第32話 本当の理由

「なあ、樹神佑司? この中だと誰が一番可愛いと思う? 俺たちのクラスメイトの中で誰が一番だと思う?」


「なんでフルネームなんだよ、瀬川君……あと、クラスメイトかどうかは決まってないだろ。わかんないだろ、まだ」

 お昼休み、隣に座る瀬川竜馬君の大声に少しため息が出てしまう。

 スポーツと勉強で違いはあるけれど、一応瀬川君も僕と同じ推薦組でだから仲良くなったけど、相変わらず声が出かいな、瀬川君は……まあそこが面白くもあるんだけど。


 ていうか可愛い女の子って、受験当日にする話じゃないだろ、合格決まってるとは言え。

「まあ、そうだけどさぁ! でもでも最初から目星つけとくのは大事だぜ、樹神佑司! 可愛い子は探すのが大事! ていうかそろそろ名前で呼べ!」


「そうなのかなぁ? いや、でもさぁ……」


「そうだよ、そうだよ、瀬川君に佑司君! それは大事なことだよ、大事大事! 将来のクラスメイトと仲良くなるのすごく大事、可愛い子探すのも大事!」


「ああ、そうだよな! いやー、気が合う奴がいて! ええっと……」


「ああ、ごめんごめん! 俺の名前はさm……野村日向! よろしく、二人とも!」

 僕達の受験当日とは思えないバカで能天気な会話に割り込んできた中性的な顔立ちのイケメン男子―野村日向君がスッと僕たちの方に手を伸ばす。

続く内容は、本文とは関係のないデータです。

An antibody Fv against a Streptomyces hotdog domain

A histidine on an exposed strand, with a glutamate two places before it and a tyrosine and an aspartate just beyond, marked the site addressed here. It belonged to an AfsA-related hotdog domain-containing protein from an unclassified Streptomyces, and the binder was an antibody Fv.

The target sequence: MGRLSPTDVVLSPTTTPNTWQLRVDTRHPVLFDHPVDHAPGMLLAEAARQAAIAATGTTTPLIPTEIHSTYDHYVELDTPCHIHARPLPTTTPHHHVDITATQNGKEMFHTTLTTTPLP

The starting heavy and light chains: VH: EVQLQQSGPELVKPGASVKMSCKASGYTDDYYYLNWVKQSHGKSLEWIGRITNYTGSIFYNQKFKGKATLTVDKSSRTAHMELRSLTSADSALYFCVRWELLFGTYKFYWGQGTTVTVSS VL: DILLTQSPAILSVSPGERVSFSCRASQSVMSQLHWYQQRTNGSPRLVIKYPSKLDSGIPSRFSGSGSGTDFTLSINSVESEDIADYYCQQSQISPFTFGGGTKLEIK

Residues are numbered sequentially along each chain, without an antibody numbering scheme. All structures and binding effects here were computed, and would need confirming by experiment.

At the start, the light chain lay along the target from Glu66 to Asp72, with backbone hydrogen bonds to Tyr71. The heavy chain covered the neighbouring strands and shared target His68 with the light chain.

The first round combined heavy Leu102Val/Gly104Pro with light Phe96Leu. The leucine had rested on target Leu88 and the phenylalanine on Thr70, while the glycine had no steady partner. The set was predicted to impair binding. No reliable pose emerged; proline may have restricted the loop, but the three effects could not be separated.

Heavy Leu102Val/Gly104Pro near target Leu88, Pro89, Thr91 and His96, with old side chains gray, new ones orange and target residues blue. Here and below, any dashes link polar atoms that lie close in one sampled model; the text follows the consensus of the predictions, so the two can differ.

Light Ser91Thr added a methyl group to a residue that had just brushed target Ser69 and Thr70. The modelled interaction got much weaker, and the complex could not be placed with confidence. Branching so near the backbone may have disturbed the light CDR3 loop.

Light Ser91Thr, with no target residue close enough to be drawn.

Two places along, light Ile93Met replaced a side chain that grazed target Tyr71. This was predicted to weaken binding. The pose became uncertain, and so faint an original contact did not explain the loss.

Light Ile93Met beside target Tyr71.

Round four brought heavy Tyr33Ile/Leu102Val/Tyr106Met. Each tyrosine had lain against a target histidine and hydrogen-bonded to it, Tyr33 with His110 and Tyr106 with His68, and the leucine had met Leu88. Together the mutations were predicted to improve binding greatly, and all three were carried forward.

 なんかすごいコミュ力がありそうな人だな、いきなり話しかけるとは凄い、しかも緊張するであろう受験当日に。

 ま、まあ取りあえずよろしく野村君!


「アハハ、日向でいいぞ……まあ俺的にはあの子とか可愛いと思うな、あの窓際のポニーちゃん! あの子とか可愛くない、俺結構好み!」


「おー、それは俺もわかる! あの子可愛いよね、動作も声も可愛いし! 俺的にはそうだなぁ……あの右端の子! あんな感じの清楚な女の子が俺は好き!」


「あ、わかる俺も好き! 確かに可愛い!」


「声大きいよ、二人とも……えっと、竜馬も日向もうるさいよ」

 初対面なのにお昼ご飯をキャッキャと騒ぎながら女の子を見ている二人に思わずツッコミ。お昼休みだよ、勉強してる人もいるんだよ、ちょっと静かに!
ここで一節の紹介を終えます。